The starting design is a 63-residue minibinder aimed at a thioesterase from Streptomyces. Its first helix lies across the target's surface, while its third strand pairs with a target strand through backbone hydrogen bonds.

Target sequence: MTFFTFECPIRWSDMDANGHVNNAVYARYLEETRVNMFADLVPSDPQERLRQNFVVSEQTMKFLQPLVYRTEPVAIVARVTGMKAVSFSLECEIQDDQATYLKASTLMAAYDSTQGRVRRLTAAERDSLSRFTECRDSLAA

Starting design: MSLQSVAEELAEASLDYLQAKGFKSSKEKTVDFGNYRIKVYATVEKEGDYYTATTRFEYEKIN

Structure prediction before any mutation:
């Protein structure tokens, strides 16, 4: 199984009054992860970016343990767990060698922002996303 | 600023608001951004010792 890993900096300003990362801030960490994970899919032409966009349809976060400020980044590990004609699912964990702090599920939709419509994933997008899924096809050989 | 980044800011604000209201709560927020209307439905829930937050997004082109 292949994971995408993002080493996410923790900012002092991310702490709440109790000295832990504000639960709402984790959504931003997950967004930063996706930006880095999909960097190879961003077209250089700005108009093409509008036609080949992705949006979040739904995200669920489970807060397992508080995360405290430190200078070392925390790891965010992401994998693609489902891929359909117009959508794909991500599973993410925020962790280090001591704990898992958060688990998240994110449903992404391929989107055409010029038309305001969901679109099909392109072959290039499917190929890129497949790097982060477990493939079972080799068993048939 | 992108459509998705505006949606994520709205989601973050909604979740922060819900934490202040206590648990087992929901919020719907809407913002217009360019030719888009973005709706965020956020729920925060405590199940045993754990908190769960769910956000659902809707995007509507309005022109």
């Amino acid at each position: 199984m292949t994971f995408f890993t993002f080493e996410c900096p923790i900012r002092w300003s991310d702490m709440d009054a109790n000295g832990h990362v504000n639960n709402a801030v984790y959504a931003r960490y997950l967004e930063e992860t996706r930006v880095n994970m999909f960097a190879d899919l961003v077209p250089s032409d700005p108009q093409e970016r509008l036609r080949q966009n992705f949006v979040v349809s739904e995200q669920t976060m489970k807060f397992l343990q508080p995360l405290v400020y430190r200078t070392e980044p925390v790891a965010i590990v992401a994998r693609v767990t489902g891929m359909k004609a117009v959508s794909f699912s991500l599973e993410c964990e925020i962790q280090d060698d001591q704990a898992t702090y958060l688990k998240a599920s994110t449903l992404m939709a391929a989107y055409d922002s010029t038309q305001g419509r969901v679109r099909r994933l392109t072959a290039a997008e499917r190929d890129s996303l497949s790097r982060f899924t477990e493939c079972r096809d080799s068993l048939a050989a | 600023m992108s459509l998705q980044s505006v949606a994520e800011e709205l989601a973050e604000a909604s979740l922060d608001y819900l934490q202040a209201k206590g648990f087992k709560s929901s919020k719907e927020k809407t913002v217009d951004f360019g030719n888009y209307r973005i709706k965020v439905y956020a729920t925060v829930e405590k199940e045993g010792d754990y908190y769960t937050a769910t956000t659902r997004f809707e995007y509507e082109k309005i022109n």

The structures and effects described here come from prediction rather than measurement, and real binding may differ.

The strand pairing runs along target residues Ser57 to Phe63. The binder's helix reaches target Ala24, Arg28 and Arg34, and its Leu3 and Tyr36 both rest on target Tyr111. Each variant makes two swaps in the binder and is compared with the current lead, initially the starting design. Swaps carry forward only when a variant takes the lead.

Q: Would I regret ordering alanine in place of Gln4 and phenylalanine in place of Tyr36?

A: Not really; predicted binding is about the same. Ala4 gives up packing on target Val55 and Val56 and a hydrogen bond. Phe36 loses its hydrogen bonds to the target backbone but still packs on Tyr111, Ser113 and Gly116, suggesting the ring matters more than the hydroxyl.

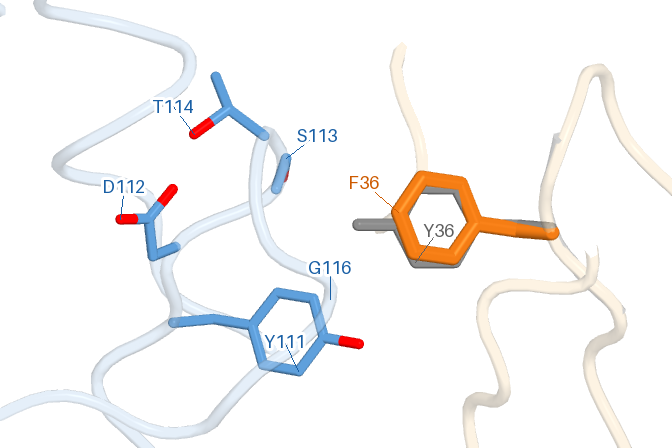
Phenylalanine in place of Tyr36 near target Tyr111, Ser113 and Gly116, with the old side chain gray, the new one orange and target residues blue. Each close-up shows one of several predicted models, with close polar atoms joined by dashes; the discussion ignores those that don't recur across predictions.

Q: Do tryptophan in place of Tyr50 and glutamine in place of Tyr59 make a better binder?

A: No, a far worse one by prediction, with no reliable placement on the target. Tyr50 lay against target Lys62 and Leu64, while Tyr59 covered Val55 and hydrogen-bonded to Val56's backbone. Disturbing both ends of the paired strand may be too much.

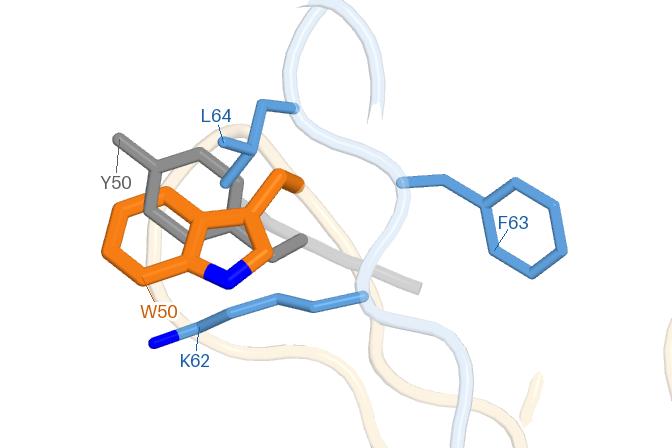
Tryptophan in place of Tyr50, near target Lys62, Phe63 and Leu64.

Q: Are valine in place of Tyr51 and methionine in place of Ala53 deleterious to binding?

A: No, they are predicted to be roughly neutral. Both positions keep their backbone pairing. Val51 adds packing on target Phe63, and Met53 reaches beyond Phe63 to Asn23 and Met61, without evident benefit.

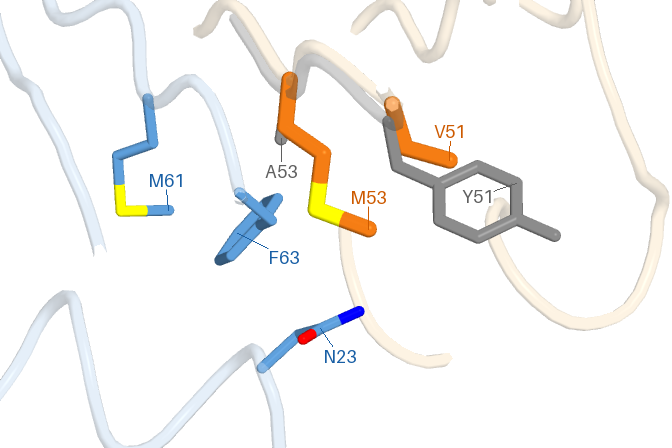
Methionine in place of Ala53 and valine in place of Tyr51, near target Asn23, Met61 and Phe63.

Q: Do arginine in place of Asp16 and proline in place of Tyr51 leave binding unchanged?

- - -

■ PROBLEM STATEMENT ■
Where the string "packing" appears in a line of the entries, that line counts; state the total number of such lines and nothing else.

■ THE ANSWER ■
2